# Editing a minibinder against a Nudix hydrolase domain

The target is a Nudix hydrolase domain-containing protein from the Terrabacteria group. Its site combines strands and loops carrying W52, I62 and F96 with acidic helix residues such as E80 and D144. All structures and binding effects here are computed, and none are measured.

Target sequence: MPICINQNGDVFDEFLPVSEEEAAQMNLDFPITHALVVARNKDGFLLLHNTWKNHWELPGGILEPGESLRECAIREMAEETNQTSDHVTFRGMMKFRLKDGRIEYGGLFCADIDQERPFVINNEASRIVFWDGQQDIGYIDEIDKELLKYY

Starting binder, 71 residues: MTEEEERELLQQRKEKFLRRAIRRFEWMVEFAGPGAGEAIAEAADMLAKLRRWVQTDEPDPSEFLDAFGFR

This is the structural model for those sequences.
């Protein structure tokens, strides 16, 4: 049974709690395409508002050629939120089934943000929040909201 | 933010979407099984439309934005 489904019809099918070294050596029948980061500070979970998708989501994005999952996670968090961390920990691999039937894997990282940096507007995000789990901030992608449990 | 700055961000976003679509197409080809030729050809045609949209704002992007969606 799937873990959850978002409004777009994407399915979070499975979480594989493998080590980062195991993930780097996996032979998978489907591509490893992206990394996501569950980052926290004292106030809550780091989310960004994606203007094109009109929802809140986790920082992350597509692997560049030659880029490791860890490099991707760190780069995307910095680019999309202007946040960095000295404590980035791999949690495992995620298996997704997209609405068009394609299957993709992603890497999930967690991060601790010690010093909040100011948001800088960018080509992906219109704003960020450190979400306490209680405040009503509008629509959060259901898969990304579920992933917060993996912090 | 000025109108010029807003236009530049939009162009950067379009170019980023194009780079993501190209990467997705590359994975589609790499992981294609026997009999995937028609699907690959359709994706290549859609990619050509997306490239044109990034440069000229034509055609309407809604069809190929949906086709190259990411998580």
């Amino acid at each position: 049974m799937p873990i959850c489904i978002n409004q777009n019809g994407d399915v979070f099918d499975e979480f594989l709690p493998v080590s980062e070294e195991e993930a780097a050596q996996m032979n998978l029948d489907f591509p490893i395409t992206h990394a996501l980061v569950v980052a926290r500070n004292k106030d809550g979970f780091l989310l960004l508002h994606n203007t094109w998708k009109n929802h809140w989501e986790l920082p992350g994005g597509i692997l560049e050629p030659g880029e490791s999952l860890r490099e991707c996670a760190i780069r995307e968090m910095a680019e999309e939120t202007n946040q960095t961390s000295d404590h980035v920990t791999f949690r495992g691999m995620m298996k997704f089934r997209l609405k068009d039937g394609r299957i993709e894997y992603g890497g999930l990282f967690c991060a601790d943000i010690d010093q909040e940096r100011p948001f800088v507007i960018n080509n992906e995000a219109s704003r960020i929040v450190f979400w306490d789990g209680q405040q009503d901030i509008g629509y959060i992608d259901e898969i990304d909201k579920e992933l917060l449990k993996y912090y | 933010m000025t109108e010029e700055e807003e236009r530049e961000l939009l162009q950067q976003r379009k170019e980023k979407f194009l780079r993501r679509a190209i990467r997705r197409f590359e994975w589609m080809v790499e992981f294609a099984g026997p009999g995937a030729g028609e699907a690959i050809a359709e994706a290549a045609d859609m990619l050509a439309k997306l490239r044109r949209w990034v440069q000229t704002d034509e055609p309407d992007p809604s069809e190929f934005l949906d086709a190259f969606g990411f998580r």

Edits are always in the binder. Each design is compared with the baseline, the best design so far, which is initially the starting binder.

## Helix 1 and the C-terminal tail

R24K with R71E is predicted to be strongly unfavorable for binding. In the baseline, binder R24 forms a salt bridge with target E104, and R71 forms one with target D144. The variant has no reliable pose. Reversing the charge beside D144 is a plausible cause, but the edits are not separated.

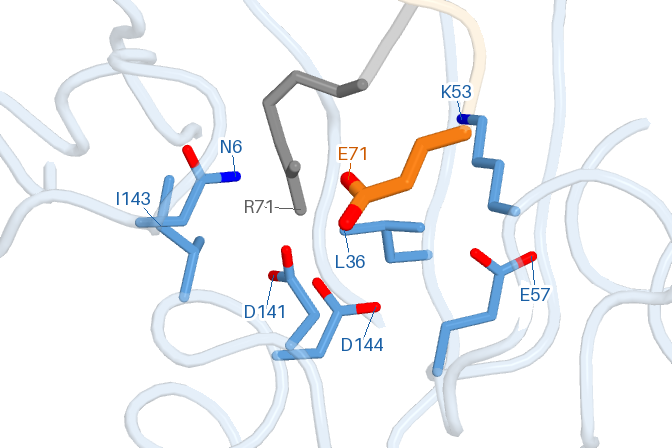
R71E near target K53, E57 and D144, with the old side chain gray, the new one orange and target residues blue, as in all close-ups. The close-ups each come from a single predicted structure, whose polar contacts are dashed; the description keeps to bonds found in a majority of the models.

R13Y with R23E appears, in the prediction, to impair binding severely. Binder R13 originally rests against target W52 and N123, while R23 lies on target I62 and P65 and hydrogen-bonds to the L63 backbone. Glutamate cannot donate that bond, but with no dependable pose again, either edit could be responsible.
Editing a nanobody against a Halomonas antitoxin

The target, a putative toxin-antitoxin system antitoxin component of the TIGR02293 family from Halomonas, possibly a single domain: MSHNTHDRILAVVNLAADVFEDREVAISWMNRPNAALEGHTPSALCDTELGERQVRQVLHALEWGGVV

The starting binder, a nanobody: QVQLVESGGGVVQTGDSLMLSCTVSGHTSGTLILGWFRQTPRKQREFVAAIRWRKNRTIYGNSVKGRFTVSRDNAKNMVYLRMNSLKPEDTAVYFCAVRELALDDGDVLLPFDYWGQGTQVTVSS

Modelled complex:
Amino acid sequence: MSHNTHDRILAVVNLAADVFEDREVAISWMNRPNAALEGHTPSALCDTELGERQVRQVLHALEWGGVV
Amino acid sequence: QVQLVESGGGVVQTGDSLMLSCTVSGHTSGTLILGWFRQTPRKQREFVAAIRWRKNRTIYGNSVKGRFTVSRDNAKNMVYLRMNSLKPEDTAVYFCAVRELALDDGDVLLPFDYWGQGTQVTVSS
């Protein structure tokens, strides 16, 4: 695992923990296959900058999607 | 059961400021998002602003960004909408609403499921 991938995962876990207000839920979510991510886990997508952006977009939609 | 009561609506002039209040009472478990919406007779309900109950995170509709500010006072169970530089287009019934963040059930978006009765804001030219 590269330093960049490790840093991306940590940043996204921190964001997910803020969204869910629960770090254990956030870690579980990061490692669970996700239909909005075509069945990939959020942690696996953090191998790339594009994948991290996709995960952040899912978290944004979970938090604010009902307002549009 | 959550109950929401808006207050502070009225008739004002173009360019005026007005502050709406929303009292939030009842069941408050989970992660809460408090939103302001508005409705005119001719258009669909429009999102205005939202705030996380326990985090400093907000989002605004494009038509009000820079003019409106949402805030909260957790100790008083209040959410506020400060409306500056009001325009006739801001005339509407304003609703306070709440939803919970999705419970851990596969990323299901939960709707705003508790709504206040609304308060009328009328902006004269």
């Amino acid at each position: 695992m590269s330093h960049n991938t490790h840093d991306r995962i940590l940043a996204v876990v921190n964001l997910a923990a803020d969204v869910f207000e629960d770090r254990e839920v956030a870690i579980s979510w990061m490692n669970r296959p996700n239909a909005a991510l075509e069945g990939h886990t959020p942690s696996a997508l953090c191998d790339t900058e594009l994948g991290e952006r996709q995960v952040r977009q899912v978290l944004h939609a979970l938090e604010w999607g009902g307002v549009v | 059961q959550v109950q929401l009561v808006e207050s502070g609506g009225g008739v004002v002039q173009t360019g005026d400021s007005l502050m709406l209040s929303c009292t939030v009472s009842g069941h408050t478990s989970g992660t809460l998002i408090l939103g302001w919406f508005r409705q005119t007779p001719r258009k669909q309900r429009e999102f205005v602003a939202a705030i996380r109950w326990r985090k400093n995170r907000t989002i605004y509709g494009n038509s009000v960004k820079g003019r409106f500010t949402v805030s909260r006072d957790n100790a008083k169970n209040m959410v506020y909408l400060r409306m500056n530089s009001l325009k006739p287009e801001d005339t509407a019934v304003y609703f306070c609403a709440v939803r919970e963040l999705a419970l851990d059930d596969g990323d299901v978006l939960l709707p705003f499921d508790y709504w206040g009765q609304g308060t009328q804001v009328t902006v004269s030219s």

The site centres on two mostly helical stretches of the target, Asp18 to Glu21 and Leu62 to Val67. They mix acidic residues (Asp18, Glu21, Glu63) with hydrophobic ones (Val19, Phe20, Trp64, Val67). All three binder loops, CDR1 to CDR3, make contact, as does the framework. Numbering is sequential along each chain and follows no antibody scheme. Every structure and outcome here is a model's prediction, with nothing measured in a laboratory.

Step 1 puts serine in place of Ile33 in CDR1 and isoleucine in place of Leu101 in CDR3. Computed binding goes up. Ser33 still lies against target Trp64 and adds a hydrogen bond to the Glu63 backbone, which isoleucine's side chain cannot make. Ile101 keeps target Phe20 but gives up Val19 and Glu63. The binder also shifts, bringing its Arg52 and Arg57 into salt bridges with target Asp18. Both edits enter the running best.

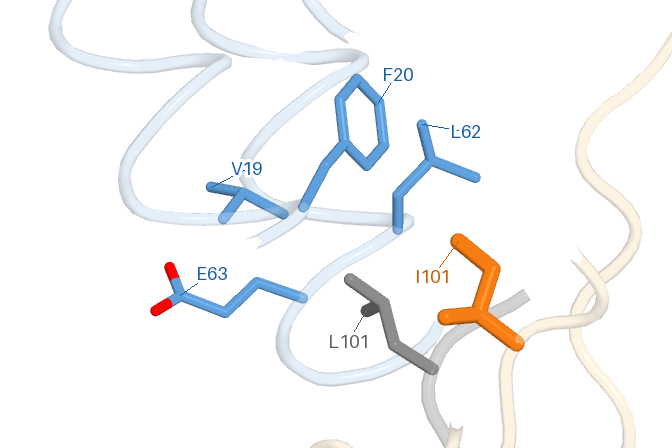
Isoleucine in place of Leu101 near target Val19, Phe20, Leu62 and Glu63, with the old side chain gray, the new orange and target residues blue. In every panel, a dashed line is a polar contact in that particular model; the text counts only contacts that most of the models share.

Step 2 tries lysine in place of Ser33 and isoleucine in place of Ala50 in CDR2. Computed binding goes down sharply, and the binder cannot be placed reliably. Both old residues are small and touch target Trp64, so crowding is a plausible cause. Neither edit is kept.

---

The number of lines above where the word "nanobody" occurs, and only that number, is the answer.

2